• **Problem statement**:
Using the data below, return all lines in which "MSLTTPLPARLTVHRQTRVLEIVFEDGASFRIPFELMRVYSPSAEVRGHGPGQETLQTGKREVLIDALEPVGNYAVQPTFSDGHDTGIFTWEYLYFLGAEQDRLWSEYLSRLAKAGANRETPVPQQGAGGTGGCGHGARHDH" appears.

• **Data for review**:
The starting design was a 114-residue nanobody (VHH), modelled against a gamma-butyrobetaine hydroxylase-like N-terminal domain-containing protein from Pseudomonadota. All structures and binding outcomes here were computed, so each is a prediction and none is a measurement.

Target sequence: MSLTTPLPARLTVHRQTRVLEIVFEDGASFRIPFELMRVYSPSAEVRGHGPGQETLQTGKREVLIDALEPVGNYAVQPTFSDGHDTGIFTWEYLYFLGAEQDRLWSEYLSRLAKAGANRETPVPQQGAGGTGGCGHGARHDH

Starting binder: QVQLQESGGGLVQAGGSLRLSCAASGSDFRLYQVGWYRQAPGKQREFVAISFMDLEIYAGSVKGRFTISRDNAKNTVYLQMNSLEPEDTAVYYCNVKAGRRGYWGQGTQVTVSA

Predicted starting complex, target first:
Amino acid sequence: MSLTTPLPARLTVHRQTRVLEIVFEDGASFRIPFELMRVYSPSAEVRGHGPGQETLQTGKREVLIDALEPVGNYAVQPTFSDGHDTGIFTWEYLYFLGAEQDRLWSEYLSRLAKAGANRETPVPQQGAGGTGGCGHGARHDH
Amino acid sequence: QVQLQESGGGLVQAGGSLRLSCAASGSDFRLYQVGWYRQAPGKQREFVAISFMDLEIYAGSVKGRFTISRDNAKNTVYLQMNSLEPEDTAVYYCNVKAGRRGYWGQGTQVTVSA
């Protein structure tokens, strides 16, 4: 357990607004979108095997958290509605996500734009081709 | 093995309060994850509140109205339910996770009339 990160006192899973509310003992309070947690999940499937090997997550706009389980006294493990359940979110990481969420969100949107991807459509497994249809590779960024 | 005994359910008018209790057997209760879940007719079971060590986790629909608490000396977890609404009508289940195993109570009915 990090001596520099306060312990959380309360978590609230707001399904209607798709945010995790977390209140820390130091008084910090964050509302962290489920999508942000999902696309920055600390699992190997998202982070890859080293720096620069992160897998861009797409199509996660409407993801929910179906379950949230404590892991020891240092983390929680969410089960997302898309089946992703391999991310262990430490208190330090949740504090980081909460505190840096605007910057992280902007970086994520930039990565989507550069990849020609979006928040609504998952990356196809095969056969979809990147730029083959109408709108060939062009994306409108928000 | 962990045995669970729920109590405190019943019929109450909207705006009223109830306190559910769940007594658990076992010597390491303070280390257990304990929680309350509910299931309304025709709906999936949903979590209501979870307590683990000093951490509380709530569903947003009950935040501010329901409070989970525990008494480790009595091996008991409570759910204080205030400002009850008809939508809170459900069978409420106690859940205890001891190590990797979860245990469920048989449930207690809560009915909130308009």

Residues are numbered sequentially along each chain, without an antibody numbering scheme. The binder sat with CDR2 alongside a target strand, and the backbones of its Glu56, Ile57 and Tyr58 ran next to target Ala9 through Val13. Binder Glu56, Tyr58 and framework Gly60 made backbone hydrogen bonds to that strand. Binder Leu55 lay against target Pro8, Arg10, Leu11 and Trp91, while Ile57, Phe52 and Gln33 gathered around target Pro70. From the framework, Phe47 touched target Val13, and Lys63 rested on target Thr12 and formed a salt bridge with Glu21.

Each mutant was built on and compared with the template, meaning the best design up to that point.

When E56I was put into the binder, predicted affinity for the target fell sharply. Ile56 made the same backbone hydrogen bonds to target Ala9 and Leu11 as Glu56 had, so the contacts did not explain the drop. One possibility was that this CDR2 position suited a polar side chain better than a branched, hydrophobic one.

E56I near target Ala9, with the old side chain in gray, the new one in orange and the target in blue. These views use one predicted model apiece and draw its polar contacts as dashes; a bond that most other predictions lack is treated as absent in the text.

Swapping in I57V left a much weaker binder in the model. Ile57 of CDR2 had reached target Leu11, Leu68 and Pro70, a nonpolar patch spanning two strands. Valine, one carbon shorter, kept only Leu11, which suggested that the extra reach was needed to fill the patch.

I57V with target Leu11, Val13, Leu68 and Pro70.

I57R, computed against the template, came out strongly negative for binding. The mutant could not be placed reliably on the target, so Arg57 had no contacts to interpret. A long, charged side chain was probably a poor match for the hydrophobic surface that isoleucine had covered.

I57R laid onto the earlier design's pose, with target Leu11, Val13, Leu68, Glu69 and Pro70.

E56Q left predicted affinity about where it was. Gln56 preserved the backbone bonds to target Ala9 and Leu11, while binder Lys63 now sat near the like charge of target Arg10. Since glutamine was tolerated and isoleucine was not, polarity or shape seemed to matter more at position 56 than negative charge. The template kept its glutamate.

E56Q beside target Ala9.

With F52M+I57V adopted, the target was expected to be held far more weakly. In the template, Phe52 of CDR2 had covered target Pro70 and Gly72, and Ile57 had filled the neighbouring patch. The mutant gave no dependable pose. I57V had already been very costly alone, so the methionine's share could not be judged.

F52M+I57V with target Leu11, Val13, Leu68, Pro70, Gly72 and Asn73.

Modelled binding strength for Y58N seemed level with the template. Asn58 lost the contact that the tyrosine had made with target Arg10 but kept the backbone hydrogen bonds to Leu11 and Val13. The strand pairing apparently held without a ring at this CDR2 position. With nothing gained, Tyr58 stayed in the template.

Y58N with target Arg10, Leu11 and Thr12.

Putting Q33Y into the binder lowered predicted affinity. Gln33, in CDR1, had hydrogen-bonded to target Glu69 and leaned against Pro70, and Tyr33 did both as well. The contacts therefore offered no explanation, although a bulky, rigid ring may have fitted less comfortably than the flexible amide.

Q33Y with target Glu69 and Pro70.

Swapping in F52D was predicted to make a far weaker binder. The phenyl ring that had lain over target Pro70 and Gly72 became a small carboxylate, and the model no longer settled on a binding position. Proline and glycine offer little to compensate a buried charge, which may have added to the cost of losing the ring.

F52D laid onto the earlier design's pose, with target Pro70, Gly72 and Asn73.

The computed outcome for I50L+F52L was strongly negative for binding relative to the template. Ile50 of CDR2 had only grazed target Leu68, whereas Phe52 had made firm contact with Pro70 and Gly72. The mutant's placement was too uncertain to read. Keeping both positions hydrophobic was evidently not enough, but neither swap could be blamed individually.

• **Your solution**:
Target sequence: MSLTTPLPARLTVHRQTRVLEIVFEDGASFRIPFELMRVYSPSAEVRGHGPGQETLQTGKREVLIDALEPVGNYAVQPTFSDGHDTGIFTWEYLYFLGAEQDRLWSEYLSRLAKAGANRETPVPQQGAGGTGGCGHGARHDH
Amino acid sequence: MSLTTPLPARLTVHRQTRVLEIVFEDGASFRIPFELMRVYSPSAEVRGHGPGQETLQTGKREVLIDALEPVGNYAVQPTFSDGHDTGIFTWEYLYFLGAEQDRLWSEYLSRLAKAGANRETPVPQQGAGGTGGCGHGARHDH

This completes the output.